In Deramus v. Deramus, 204 Ala. 144, 85 So. 397 (1920), this Court addressed the question of the effectiveness of a deed in which a husband attempted to convey a life interest in homestead property to his wife, with the remainder in the couple's children. The wife did not sign the deed. This Court said:
That the deed, in so far as it undertook to vest title in the wife for her life, operated in accordance with the intention of the grantor, is settled in the law of this state. [Citations omitted.] But a majority of the court holds, in agreement with the contention of appellants, that, in so far as the deed purported to affect the estate in remainder in the homestead, it was void. . . . [Emphasis added.] [85 So. at 398.]
In Bassett v. Powell, 178 Ala. 340, 60 So. 88, 89 (1912), we enunciated a similar principle:
The land in question was the homestead of George White at the time he conveyed the life estate in same to his wife, and whether the deed conveyed the remainder to his heirs or reserved the same to himself matters not, as there was no separate voluntary release of same by the wife, as is required by law, and said deed was inoperative as an alienation of the homestead right.
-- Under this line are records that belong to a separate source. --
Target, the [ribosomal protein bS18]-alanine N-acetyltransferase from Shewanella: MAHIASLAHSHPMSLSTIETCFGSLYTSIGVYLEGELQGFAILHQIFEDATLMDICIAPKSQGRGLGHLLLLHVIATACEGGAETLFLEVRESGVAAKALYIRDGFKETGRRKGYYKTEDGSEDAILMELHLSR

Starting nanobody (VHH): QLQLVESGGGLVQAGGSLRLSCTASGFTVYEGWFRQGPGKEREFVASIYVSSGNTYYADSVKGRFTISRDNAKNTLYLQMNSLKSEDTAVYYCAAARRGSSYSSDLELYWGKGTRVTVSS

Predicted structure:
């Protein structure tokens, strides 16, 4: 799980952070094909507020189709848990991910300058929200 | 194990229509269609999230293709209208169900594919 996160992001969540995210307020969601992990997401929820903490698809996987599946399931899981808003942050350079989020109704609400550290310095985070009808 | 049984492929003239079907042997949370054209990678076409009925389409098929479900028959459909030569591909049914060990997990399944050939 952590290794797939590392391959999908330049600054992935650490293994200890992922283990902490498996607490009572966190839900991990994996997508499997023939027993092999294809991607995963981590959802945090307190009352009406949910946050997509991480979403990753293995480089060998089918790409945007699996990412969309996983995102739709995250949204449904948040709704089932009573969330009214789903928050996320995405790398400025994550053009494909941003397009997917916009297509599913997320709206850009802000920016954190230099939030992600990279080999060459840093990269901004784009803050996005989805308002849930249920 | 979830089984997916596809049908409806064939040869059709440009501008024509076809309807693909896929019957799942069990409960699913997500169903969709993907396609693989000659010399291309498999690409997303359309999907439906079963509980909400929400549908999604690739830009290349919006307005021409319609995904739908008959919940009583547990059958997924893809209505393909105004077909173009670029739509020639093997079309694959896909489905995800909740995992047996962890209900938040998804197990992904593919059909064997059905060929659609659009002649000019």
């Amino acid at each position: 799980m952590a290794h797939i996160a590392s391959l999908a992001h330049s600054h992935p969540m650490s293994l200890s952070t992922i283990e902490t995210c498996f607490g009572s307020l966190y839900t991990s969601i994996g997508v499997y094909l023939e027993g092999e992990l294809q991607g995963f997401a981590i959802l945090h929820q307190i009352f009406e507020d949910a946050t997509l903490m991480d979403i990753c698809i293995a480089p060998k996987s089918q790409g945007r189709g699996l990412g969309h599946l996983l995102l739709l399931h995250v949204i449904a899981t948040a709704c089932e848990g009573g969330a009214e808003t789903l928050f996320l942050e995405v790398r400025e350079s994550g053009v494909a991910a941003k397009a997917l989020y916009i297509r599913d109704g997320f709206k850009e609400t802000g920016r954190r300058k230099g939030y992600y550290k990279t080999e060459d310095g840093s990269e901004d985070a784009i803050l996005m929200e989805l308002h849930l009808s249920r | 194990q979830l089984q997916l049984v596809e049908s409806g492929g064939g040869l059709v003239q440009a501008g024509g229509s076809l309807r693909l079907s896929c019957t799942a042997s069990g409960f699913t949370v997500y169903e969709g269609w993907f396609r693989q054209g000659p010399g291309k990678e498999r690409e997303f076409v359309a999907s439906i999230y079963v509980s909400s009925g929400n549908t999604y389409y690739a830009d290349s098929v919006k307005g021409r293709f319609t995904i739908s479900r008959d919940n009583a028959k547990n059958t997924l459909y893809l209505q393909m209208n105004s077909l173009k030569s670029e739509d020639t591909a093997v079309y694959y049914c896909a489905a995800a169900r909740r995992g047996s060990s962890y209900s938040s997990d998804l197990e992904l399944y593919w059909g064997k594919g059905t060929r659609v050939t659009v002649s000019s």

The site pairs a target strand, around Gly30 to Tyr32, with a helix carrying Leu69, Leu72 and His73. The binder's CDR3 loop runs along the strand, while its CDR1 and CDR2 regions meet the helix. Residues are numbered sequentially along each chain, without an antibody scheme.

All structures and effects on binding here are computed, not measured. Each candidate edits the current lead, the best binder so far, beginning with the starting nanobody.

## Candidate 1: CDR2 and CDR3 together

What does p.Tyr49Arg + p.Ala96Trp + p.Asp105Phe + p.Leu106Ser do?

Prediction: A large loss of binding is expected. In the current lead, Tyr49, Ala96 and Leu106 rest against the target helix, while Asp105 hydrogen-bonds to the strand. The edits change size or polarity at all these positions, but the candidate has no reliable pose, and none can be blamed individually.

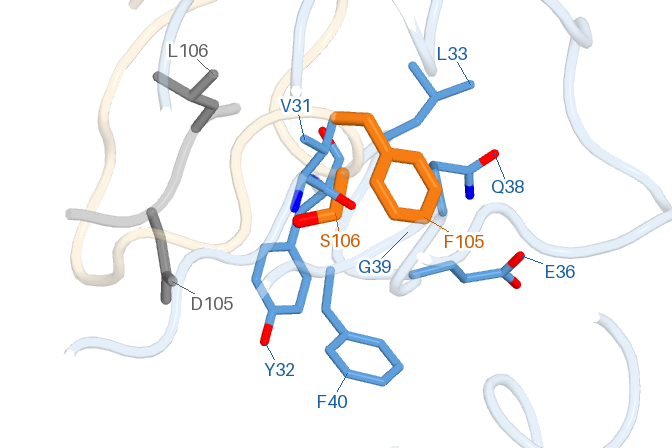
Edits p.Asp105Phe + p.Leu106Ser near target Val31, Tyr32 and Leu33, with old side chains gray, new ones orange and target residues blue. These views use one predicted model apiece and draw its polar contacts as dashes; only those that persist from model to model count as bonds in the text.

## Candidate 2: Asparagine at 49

The deed to the wife may have operated to pass the legal title to the life estate to her; but, being without her voluntary signature, said conveyance was subject to all pre-existing homestead rights. . . .
See also Bryant v. Jones, 260 Ala. 659, 663, 71 So.2d 831 (1954).
In this case, defendants do not deny that the forty acres of land owned by W.M. Daniel at his death was homestead property. The evidence clearly shows that Minnie Daniel did not sign the deed which purported to convey to Berlyn Daniel the remainder interest in the property. Applying the law to these facts, we must conclude that the trial court's decree upholding the deed to Berlyn Daniel was clearly erroneous. As a result, the cause must be, and is, hereby reversed and remanded for entry of a decree consistent with this opinion.
REVERSED AND REMANDED.
TORBERT, C.J., and MADDOX, JONES and SHORES, JJ., concur.